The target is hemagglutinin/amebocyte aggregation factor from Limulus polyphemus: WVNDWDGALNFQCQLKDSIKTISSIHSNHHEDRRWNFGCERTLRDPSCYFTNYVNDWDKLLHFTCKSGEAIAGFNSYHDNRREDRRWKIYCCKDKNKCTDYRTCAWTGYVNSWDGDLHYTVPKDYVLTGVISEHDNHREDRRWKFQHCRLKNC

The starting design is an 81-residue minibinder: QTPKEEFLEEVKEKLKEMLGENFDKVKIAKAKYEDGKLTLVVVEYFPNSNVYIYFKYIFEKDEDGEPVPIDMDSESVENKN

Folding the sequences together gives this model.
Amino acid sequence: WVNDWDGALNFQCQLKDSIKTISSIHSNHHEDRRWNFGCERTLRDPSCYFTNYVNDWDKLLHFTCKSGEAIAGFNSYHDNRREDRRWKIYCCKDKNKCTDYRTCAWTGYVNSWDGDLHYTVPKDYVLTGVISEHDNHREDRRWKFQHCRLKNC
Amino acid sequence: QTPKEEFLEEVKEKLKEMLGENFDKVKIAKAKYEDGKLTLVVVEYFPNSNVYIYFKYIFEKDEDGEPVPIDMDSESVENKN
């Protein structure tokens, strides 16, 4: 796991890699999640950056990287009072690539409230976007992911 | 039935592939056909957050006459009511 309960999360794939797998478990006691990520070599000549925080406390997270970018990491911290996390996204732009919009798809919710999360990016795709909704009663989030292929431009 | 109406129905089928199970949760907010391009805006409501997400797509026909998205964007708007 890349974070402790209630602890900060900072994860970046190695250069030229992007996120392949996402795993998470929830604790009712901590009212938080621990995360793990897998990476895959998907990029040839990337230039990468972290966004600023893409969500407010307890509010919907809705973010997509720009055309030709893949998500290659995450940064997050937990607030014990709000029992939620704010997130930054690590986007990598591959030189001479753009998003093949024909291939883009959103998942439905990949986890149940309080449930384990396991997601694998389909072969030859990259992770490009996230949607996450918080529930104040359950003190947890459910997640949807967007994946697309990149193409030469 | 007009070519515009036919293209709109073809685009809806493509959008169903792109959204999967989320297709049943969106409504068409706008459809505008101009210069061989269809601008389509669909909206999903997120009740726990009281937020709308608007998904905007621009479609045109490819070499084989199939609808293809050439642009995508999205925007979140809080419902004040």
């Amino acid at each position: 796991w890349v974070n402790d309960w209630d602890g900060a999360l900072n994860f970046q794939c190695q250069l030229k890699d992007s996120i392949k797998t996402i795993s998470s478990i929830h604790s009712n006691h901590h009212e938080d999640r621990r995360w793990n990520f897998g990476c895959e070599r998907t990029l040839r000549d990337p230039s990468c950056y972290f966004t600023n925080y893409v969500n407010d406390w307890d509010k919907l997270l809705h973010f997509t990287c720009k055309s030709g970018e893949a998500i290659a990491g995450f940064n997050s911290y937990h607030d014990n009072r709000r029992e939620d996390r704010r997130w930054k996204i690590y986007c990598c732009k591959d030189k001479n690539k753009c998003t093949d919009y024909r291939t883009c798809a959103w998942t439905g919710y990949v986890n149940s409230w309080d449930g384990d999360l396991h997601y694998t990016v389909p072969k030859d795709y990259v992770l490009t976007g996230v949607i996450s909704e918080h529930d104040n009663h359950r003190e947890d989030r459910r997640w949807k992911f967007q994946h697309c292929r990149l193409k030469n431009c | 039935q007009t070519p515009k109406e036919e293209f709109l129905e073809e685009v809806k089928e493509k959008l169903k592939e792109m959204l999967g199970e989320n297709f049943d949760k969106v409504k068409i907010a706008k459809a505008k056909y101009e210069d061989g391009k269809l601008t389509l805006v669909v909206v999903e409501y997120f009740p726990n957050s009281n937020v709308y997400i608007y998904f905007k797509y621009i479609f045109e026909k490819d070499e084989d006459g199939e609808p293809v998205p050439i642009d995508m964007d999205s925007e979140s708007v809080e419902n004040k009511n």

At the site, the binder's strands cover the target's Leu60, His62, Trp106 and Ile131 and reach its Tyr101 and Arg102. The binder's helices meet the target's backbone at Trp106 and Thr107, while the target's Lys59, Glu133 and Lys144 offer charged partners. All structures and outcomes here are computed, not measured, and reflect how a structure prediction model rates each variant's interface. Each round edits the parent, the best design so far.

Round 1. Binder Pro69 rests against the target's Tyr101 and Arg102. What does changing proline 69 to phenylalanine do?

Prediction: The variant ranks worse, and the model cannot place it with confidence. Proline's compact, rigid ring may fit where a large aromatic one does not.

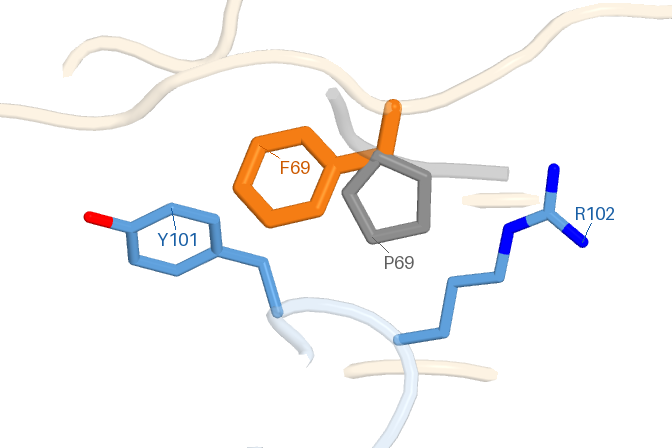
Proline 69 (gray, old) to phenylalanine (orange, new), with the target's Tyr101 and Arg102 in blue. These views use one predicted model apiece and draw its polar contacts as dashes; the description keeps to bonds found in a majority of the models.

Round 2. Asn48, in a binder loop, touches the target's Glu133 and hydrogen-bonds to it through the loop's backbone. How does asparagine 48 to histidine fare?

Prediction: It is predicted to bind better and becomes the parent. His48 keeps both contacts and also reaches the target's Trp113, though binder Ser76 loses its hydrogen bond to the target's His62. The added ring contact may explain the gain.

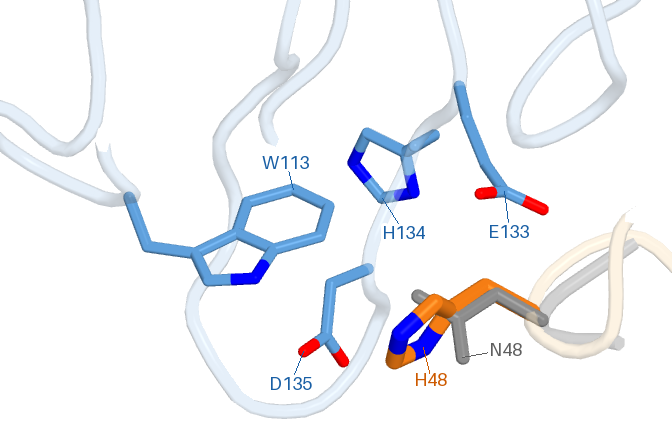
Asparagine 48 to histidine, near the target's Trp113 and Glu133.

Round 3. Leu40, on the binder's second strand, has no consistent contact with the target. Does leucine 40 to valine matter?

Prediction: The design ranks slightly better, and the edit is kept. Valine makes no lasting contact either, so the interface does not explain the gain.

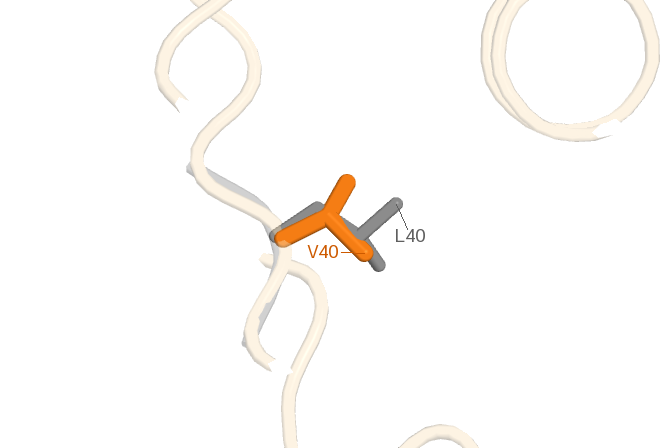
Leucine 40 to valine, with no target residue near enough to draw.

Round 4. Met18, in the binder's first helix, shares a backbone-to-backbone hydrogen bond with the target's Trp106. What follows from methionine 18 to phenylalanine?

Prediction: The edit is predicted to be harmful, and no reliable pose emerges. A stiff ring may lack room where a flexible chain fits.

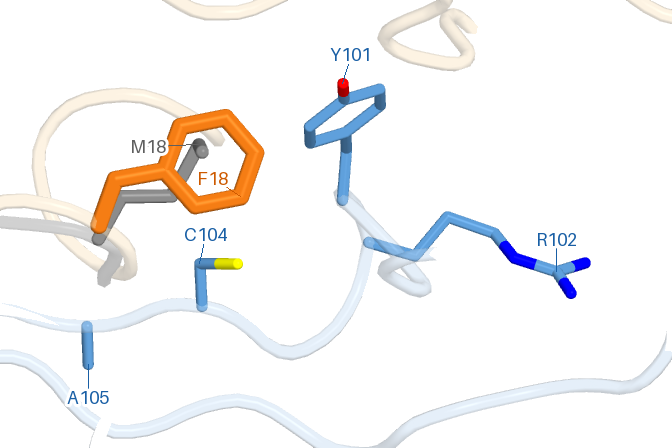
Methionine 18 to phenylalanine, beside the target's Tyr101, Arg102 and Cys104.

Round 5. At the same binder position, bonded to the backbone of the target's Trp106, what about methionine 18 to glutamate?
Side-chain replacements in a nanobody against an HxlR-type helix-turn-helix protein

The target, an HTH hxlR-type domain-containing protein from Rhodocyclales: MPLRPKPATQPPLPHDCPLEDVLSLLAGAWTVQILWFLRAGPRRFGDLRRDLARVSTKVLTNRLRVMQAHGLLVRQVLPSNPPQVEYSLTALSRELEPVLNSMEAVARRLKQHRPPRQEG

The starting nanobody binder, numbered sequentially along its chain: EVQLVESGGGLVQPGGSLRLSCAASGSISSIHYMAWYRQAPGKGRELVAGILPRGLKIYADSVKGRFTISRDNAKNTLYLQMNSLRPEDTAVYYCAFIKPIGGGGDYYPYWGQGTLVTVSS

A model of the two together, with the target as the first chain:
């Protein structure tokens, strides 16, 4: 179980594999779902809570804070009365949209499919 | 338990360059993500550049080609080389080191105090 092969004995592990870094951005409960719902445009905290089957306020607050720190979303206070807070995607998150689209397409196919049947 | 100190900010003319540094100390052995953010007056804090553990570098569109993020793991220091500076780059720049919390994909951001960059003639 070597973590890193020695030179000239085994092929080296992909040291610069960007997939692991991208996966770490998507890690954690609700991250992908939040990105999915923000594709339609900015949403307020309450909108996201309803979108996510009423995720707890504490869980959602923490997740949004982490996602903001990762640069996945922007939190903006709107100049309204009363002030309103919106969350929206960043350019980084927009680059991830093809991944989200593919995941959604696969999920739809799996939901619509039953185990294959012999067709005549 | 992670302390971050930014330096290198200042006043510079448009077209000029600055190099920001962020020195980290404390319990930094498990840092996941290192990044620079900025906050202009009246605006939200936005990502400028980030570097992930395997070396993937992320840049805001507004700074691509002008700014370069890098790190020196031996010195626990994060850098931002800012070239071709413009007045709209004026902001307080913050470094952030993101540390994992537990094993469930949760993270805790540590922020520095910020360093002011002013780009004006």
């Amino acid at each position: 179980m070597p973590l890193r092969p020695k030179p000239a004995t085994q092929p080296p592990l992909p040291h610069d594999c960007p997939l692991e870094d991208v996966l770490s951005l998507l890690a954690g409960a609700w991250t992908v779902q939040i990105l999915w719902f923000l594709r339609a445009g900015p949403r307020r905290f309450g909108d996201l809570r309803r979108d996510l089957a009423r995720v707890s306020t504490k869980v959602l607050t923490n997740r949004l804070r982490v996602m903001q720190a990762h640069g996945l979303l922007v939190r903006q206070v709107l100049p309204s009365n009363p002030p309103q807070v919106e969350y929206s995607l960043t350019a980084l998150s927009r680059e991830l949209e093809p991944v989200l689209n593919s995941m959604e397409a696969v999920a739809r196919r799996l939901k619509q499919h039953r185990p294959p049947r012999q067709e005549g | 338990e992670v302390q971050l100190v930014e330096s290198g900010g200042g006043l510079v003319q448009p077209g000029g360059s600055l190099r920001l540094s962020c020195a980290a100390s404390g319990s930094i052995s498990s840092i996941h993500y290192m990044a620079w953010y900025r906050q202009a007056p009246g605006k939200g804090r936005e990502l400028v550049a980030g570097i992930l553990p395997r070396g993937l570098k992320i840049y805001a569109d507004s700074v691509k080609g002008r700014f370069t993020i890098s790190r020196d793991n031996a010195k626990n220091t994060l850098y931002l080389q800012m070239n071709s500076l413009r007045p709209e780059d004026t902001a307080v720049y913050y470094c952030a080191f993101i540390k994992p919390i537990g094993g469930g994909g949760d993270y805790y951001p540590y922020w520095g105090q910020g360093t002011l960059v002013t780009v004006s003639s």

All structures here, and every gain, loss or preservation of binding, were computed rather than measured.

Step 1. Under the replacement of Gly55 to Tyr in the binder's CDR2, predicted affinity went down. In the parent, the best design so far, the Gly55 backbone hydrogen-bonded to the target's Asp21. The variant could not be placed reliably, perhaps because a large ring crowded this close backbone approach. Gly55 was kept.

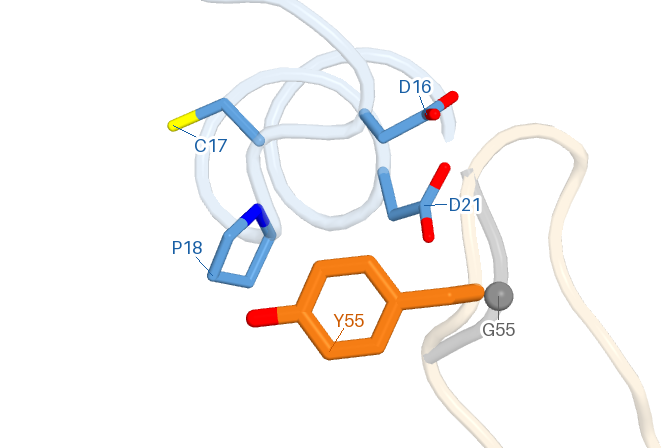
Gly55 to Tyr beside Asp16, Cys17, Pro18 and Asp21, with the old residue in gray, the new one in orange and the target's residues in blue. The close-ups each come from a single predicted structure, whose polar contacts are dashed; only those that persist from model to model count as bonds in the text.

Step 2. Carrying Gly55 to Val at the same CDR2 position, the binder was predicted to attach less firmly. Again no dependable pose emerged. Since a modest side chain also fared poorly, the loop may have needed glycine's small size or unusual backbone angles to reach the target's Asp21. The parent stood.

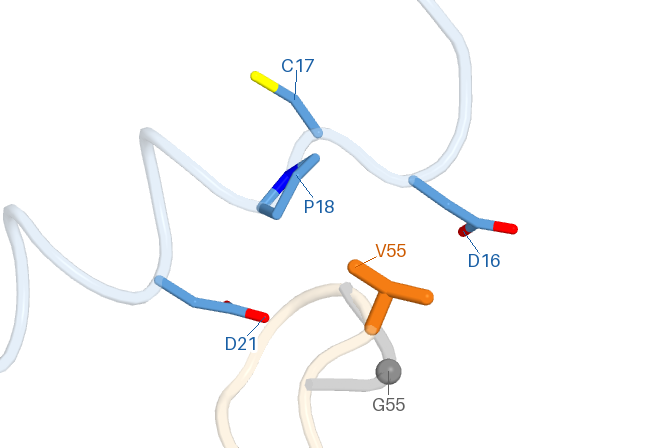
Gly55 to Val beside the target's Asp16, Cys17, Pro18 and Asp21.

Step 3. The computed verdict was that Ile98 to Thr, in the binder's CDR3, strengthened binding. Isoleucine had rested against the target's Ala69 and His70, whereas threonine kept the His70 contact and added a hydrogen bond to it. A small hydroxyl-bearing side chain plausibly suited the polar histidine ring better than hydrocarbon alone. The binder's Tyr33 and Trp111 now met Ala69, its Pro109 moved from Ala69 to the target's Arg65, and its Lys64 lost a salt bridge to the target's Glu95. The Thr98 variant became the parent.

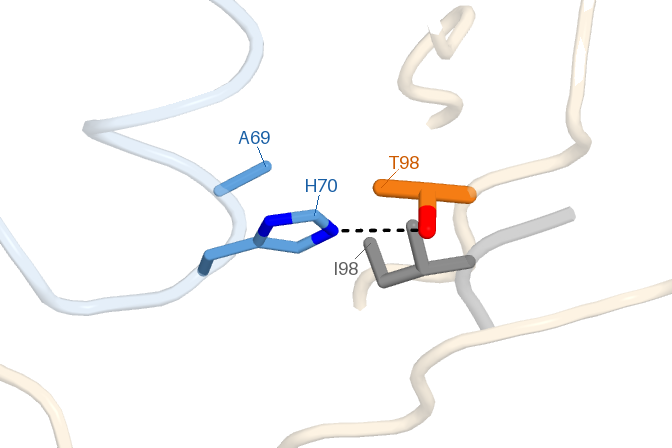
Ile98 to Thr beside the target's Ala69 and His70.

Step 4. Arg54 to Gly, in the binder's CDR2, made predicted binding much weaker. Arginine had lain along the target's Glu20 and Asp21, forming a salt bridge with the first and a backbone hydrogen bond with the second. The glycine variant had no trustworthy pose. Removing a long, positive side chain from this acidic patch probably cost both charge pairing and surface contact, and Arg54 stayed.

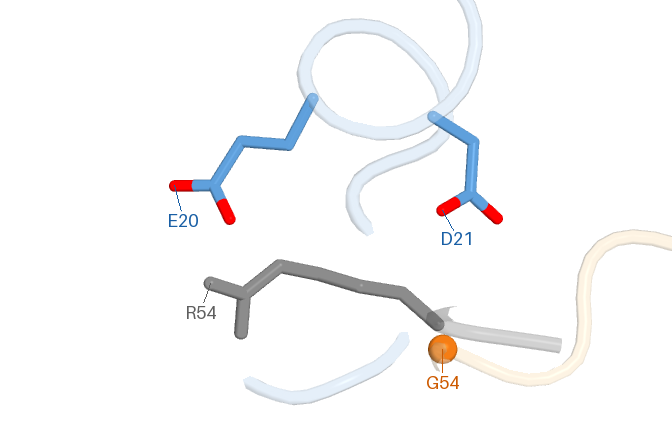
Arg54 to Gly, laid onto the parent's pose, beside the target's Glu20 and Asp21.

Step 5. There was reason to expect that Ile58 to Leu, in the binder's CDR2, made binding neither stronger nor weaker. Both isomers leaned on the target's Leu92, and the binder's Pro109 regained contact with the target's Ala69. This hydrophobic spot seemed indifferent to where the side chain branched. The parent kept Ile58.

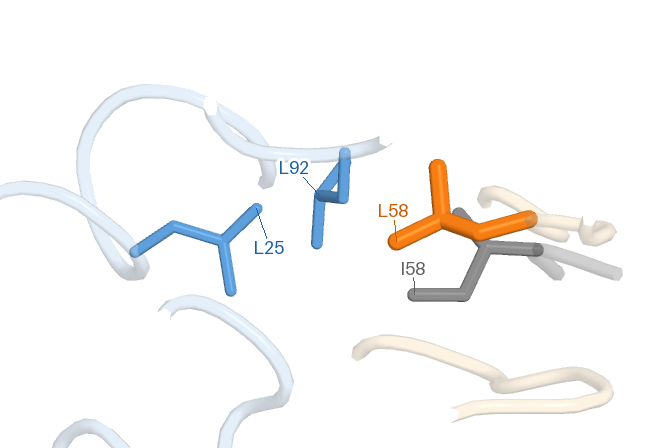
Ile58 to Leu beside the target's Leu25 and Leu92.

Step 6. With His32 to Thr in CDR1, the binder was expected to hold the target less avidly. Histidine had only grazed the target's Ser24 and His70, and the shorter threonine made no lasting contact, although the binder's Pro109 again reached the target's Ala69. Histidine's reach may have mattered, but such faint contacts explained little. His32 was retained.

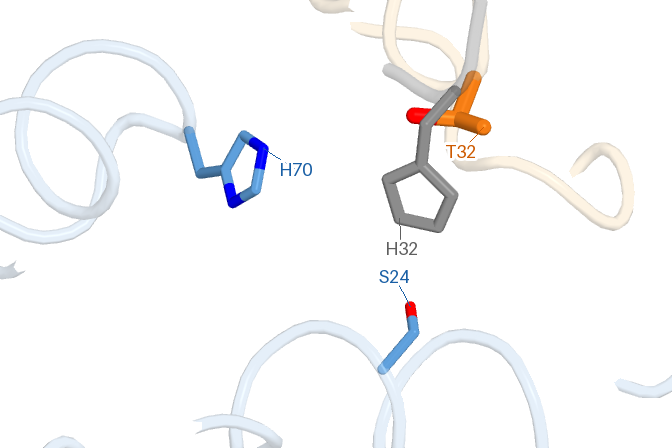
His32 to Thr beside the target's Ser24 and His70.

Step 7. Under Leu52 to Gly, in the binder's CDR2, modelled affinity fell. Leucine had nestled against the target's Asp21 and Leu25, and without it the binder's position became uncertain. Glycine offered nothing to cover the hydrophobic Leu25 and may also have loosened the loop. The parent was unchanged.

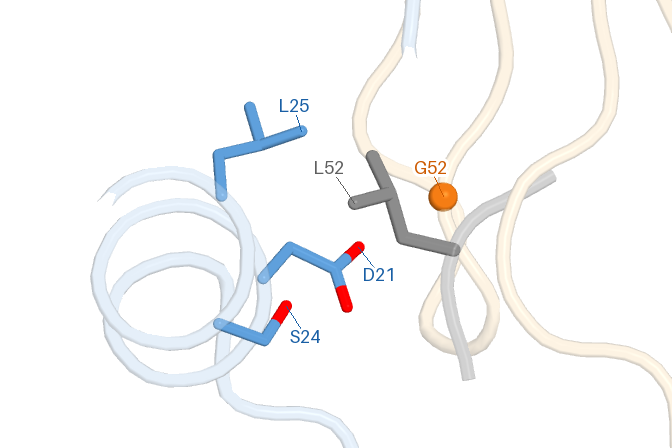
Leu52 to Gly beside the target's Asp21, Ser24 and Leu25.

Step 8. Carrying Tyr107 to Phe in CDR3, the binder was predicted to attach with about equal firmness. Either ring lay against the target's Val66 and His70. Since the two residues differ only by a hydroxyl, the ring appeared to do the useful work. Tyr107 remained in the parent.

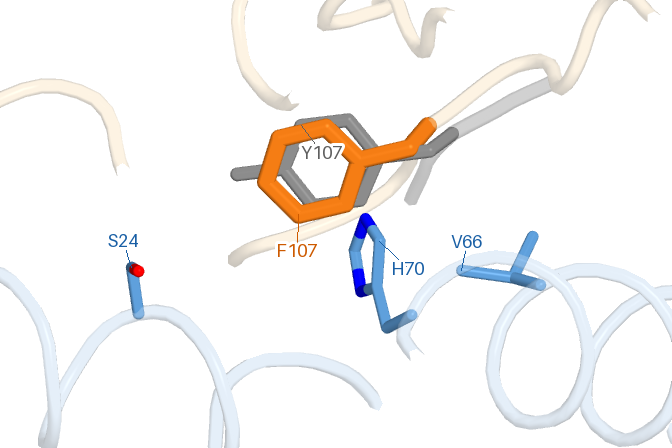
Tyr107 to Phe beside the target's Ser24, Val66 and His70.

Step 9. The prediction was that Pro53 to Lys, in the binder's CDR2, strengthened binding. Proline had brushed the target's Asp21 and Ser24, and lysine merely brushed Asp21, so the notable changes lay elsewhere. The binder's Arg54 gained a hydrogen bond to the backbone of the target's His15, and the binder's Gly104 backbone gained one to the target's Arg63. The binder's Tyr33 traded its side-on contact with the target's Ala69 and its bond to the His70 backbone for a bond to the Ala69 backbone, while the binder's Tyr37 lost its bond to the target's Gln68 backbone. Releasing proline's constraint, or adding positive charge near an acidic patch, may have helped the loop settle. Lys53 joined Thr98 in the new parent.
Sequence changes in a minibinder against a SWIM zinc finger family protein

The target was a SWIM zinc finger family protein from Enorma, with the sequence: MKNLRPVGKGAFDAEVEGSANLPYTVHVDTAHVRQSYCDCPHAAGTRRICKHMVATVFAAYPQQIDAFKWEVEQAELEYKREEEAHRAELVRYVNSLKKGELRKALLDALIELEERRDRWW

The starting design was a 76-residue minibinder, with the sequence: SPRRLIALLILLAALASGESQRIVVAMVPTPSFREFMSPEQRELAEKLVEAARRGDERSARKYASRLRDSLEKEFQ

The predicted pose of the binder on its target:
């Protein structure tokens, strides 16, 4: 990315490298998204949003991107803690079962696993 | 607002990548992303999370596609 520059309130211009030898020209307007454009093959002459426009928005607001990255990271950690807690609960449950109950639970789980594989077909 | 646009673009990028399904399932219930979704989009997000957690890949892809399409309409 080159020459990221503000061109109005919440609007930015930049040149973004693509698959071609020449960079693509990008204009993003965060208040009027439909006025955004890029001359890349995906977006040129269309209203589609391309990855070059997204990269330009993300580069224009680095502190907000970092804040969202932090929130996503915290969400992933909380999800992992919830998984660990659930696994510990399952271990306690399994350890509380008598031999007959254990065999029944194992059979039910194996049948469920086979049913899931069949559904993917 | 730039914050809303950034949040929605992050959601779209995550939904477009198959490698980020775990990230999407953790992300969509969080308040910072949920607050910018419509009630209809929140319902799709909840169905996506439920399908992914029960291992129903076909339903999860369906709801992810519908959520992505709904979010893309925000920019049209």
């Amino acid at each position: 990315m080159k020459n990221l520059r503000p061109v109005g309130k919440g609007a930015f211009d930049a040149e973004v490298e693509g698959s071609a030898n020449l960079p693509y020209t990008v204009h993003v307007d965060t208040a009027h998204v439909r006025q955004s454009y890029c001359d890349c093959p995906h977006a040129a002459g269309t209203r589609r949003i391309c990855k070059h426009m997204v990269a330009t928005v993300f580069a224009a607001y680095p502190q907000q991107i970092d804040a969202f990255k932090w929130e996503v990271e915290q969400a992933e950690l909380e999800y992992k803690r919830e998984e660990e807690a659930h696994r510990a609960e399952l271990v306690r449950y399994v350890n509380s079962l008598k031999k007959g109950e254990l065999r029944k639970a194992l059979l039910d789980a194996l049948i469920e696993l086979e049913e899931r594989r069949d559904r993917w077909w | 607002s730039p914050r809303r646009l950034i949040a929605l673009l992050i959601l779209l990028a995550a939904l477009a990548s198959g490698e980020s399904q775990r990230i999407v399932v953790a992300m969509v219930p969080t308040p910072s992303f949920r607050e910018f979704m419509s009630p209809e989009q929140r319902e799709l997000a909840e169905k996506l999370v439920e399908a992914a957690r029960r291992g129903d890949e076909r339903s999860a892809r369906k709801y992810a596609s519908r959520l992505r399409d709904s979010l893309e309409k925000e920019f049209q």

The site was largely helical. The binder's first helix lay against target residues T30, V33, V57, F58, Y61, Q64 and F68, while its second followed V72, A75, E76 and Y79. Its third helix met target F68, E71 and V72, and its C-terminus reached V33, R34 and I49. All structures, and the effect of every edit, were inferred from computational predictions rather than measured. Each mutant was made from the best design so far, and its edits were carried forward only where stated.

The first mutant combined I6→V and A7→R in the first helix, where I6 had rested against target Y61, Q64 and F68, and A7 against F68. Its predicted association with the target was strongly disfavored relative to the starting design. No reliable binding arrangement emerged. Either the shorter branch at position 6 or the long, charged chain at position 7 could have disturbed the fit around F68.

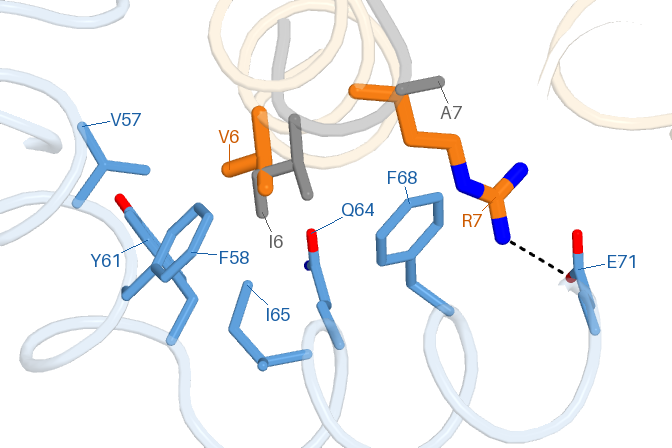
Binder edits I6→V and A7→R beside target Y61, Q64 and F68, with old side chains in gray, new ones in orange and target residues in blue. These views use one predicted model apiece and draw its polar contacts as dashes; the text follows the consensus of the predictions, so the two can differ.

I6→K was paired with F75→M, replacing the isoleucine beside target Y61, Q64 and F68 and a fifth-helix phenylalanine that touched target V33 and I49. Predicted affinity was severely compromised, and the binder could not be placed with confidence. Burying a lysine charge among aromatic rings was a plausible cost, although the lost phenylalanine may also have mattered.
☆ ☆ ☆ ☆ ☆
● **DIRECTIONS FOR THIS TASK**
Sift through the material above and copy the lines that contain the word "nanobody".

● **RESPONSE FOR THIS EXERCISE**
Side-chain replacements in a nanobody against an HxlR-type helix-turn-helix protein
The starting nanobody binder, numbered sequentially along its chain: EVQLVESGGGLVQPGGSLRLSCAASGSISSIHYMAWYRQAPGKGRELVAGILPRGLKIYADSVKGRFTISRDNAKNTLYLQMNSLRPEDTAVYYCAFIKPIGGGGDYYPYWGQGTLVTVSS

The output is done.